或许大家会认为,练同学的初始目的,是为大家争口气、也为学生“夺回”而不只是争取权力,是出自一片建立于公平正义上的赤诚,因此,既然是出于纯然的正义,为行动所采取的行为虽堪议,也是可以接受的,甚至有些同学在此次事件上并没有注意到抗议行为本身的不妥,但如此却不可改变练同学抗议行为较嫌粗糙的事实。
因为,我们还有选择,更好的选择。
或许林肯的经典名言:“如果一个目的是正当而必须做的,则达到这个目的的必要手段也是正当而必须采取的”可以作为练同学行为的捍卫基础,但须知林肯当时所面临的是极端而急迫的环境,林肯没得选择。

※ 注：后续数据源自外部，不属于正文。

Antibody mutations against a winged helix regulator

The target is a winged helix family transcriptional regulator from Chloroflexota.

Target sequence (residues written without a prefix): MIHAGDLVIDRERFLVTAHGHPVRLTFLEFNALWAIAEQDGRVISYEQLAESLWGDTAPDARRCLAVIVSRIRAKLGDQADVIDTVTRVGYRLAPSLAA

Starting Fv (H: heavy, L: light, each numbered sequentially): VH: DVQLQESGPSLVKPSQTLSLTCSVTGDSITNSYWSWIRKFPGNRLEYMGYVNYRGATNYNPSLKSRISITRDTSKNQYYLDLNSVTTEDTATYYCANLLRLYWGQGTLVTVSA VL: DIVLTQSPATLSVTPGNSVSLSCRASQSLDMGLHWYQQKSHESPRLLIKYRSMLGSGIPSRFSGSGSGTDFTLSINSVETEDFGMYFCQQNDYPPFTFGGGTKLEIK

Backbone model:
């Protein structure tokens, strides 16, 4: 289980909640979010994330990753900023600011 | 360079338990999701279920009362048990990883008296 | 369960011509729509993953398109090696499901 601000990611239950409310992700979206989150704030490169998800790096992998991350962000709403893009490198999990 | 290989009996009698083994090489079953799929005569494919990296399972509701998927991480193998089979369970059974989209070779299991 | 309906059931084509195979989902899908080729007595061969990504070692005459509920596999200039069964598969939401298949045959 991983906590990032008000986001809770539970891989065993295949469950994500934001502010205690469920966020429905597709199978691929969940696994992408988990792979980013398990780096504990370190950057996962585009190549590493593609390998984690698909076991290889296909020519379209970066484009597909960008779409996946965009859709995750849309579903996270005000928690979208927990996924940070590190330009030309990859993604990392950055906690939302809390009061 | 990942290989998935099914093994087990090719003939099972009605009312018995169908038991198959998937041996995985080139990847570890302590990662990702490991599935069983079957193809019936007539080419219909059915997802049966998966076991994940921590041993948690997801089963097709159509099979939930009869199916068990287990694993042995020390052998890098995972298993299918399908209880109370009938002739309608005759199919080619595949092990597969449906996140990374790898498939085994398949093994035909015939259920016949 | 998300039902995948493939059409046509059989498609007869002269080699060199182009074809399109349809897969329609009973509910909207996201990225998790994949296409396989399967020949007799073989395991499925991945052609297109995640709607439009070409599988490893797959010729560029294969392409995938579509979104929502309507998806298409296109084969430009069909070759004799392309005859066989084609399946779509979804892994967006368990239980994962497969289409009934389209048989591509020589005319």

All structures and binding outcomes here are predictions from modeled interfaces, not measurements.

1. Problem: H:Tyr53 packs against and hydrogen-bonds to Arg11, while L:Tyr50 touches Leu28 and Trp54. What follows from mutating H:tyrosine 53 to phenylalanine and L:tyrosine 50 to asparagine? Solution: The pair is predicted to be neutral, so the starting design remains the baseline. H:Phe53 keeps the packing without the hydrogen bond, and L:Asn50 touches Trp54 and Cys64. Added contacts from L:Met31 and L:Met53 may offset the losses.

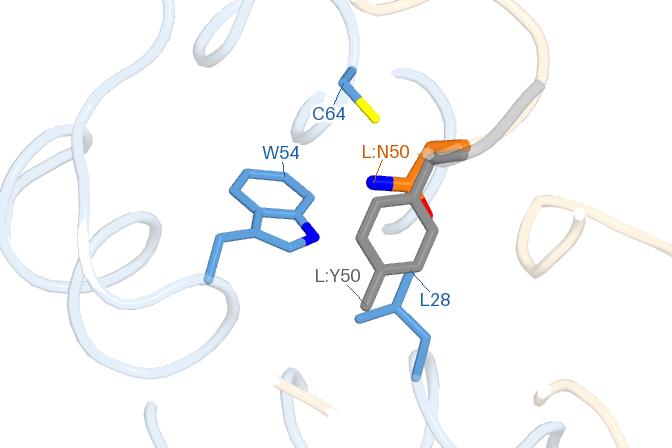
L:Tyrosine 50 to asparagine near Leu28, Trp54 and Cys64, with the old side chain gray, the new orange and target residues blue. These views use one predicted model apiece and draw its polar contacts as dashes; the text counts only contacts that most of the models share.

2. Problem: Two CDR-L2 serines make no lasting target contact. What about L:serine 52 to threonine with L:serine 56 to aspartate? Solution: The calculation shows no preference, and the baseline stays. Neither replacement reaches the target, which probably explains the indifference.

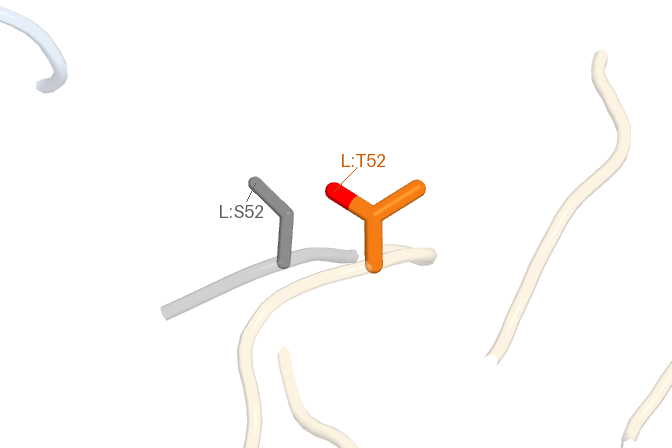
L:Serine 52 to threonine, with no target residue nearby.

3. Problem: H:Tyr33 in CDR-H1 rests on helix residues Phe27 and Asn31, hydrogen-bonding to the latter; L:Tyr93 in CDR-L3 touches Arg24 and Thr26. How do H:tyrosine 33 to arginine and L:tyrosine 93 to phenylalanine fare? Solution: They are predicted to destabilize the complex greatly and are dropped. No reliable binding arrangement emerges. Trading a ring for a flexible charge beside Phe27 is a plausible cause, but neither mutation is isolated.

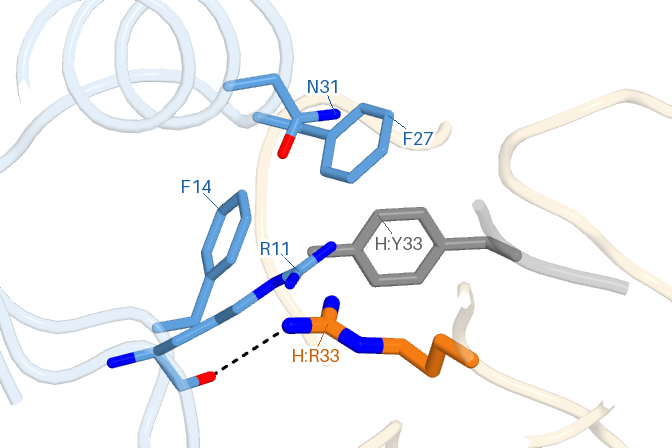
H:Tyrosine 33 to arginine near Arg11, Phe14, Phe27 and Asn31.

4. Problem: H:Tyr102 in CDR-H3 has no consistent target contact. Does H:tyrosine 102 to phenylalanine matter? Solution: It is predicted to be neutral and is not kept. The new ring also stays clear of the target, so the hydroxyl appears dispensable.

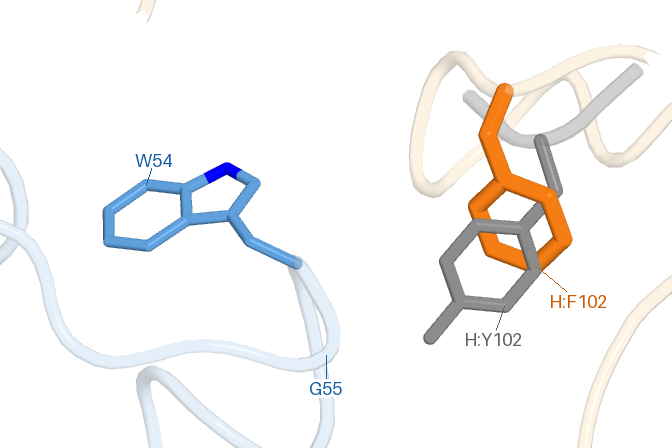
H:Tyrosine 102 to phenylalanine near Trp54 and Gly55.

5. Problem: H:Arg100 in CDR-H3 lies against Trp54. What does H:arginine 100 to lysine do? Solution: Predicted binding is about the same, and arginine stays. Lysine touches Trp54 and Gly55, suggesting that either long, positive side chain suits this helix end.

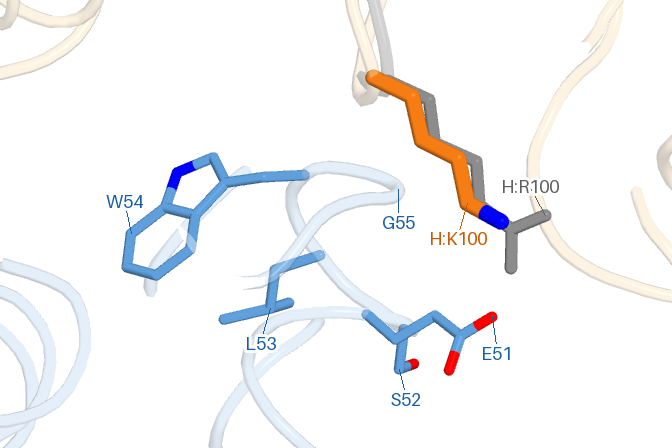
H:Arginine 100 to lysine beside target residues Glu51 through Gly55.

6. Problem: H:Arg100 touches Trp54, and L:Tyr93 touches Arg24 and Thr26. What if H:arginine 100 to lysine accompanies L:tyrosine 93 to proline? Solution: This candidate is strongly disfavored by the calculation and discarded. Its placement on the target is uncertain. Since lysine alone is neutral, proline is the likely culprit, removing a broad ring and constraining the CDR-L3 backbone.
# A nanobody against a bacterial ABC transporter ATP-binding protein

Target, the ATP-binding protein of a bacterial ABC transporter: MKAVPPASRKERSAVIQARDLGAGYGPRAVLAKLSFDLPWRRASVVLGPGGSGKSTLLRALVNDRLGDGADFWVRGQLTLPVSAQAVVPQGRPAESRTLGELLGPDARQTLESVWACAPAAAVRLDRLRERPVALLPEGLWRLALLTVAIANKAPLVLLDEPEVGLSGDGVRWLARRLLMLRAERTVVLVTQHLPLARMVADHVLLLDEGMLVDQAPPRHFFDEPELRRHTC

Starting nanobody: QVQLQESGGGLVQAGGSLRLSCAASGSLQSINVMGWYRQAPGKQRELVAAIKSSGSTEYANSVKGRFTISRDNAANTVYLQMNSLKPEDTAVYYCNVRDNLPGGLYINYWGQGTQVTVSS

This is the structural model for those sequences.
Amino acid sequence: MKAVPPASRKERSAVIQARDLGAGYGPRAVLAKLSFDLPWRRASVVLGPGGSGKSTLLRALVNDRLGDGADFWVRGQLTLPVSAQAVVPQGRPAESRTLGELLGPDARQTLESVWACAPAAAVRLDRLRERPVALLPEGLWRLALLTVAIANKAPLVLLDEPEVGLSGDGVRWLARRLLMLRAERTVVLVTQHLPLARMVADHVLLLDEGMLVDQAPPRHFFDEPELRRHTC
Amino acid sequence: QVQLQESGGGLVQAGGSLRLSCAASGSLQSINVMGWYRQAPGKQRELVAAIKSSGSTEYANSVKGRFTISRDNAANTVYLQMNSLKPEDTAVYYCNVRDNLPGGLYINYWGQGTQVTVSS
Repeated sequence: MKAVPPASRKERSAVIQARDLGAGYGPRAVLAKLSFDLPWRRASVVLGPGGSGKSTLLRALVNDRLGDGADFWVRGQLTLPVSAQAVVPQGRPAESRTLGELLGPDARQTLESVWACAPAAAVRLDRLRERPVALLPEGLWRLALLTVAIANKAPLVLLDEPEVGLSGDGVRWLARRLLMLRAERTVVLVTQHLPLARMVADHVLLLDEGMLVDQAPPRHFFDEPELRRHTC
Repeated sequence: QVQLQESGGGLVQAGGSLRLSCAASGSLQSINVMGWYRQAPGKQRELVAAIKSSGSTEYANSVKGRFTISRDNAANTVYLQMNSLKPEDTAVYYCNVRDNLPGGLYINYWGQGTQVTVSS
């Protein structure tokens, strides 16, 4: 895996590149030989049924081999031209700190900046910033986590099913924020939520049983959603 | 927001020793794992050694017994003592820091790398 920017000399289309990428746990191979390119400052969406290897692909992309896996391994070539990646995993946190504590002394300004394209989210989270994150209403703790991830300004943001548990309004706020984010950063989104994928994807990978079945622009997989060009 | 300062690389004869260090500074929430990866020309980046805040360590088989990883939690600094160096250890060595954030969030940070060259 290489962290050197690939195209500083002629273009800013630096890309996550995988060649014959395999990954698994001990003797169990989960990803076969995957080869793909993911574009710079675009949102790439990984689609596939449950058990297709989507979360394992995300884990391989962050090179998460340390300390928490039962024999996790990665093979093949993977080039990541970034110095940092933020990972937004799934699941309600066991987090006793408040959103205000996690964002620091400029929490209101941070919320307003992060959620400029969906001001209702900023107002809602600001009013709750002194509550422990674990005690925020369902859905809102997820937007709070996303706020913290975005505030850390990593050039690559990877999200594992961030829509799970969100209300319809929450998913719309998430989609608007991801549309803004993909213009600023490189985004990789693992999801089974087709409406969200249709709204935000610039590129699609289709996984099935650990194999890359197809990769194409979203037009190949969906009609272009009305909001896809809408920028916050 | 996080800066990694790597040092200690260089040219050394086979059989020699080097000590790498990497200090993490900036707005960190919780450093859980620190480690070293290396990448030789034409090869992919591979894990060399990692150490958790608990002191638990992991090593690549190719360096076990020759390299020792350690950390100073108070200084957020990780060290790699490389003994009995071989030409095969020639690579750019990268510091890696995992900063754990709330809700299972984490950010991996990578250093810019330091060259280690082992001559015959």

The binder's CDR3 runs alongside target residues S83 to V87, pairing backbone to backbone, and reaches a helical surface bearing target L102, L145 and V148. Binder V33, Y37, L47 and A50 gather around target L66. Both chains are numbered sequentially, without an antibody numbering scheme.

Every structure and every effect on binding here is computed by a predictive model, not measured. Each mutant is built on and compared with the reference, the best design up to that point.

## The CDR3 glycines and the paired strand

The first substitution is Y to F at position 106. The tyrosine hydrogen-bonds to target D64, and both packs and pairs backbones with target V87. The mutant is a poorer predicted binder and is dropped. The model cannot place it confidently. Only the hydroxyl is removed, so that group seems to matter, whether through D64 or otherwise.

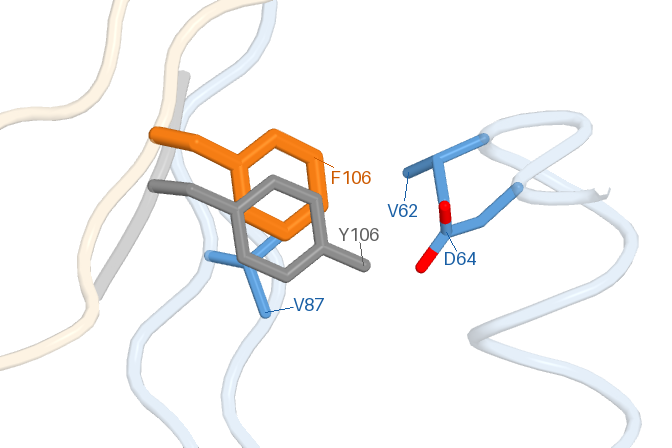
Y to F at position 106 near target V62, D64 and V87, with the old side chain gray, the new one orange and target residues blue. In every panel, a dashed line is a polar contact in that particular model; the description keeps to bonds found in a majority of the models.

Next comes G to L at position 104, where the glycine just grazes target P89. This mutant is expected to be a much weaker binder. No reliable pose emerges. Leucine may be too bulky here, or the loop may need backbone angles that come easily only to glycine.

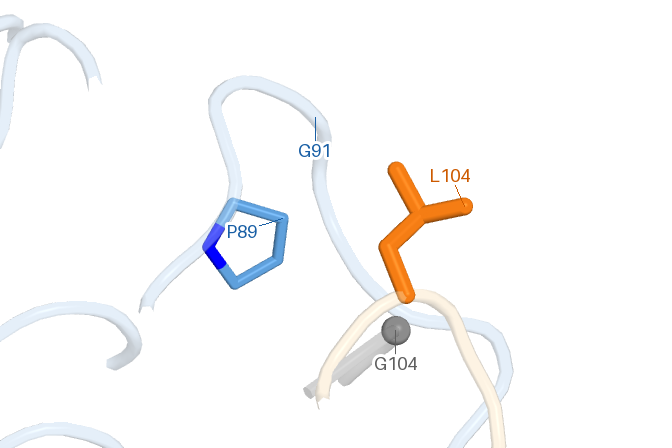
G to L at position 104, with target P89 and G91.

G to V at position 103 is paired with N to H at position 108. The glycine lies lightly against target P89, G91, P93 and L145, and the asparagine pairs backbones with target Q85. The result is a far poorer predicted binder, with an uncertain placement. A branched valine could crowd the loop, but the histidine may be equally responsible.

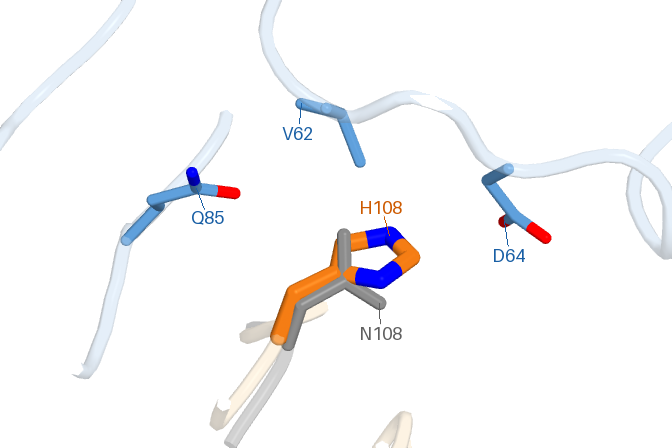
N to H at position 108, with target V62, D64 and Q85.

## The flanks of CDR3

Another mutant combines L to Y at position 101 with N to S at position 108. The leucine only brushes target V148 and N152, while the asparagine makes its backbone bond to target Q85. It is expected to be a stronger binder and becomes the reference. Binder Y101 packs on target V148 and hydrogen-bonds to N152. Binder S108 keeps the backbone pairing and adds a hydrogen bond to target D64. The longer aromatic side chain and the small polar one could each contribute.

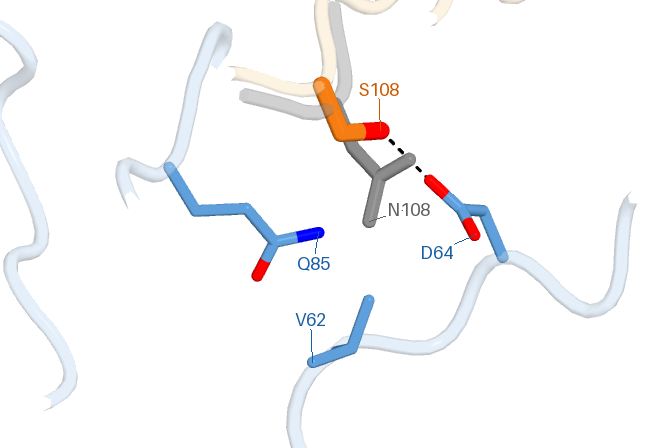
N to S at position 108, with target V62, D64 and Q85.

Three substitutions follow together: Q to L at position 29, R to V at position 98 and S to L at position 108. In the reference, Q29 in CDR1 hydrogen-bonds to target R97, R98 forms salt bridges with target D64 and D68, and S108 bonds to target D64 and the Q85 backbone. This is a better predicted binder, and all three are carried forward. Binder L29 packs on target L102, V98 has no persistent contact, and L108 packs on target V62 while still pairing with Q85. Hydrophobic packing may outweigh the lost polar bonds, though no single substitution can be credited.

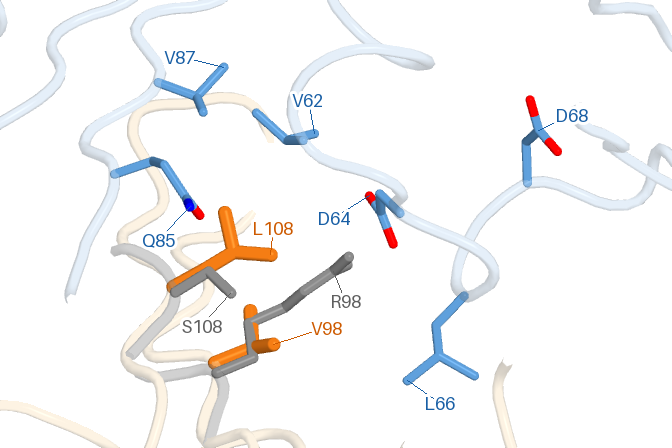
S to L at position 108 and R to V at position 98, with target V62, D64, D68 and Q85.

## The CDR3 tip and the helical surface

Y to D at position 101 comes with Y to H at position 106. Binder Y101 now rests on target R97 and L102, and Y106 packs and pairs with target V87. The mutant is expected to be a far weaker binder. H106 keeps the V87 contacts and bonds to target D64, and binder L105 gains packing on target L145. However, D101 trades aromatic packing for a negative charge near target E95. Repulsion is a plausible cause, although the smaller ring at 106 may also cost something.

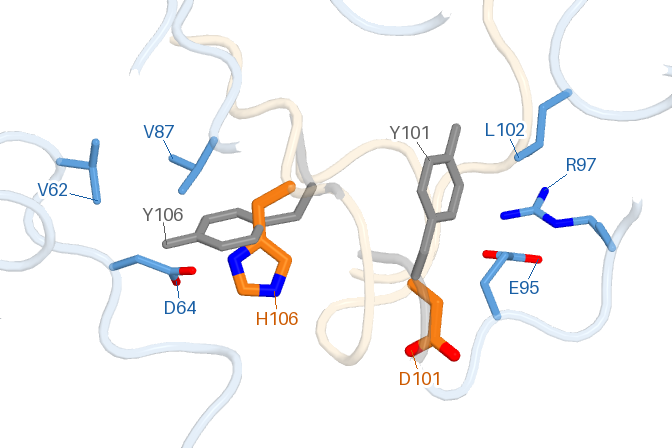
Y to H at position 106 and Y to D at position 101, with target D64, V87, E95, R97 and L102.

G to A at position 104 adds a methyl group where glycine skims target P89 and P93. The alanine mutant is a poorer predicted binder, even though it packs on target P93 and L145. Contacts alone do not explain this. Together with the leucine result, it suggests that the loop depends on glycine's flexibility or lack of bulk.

美丽岛事件使党外一批志于民主开放的斗士因激烈抗争而成群下狱,导致台湾的民主停滞十年,当时流亡于海外的民进党前主席许信良,十几年后在《许信良的政治世界》如此反思:“反对运动不只是好汉做事好汉担的问题,而是如何整体关照,避免反对运动被消灭的问题。领导运动的人不能抱着准备当烈士的心情,而是应该更谨慎而务实地维系反对运动的生机。一九七九年,党外领导人没有进到责任,因为大家根本没有深刻地体会肩上的责任,没有强烈地觉悟避免冲突,让运动持续存在是最重要的责任”。我无意对练同学冠以烈士之名,而图书馆事件时空之对比,事件之交错,也不尽相同,但这段由许信良沈淀了将近二十年后传递的反思,的确可以对身在体制下却勇敢争权益、求平等的人,无论是练同学或是许许多多的无名英雄,提供一种讯息,一种“理性”的价值,反对运动者应该将自己建立在一个问心无愧而能与体制掌控者等高的一个平台,应透过理性而顾虑整体性的规划方式与掌控者沟通、对话,将自己拉高,而不是诉诸于可落人口实的激烈反抗,如此,才能更快地达到要求而成就改革。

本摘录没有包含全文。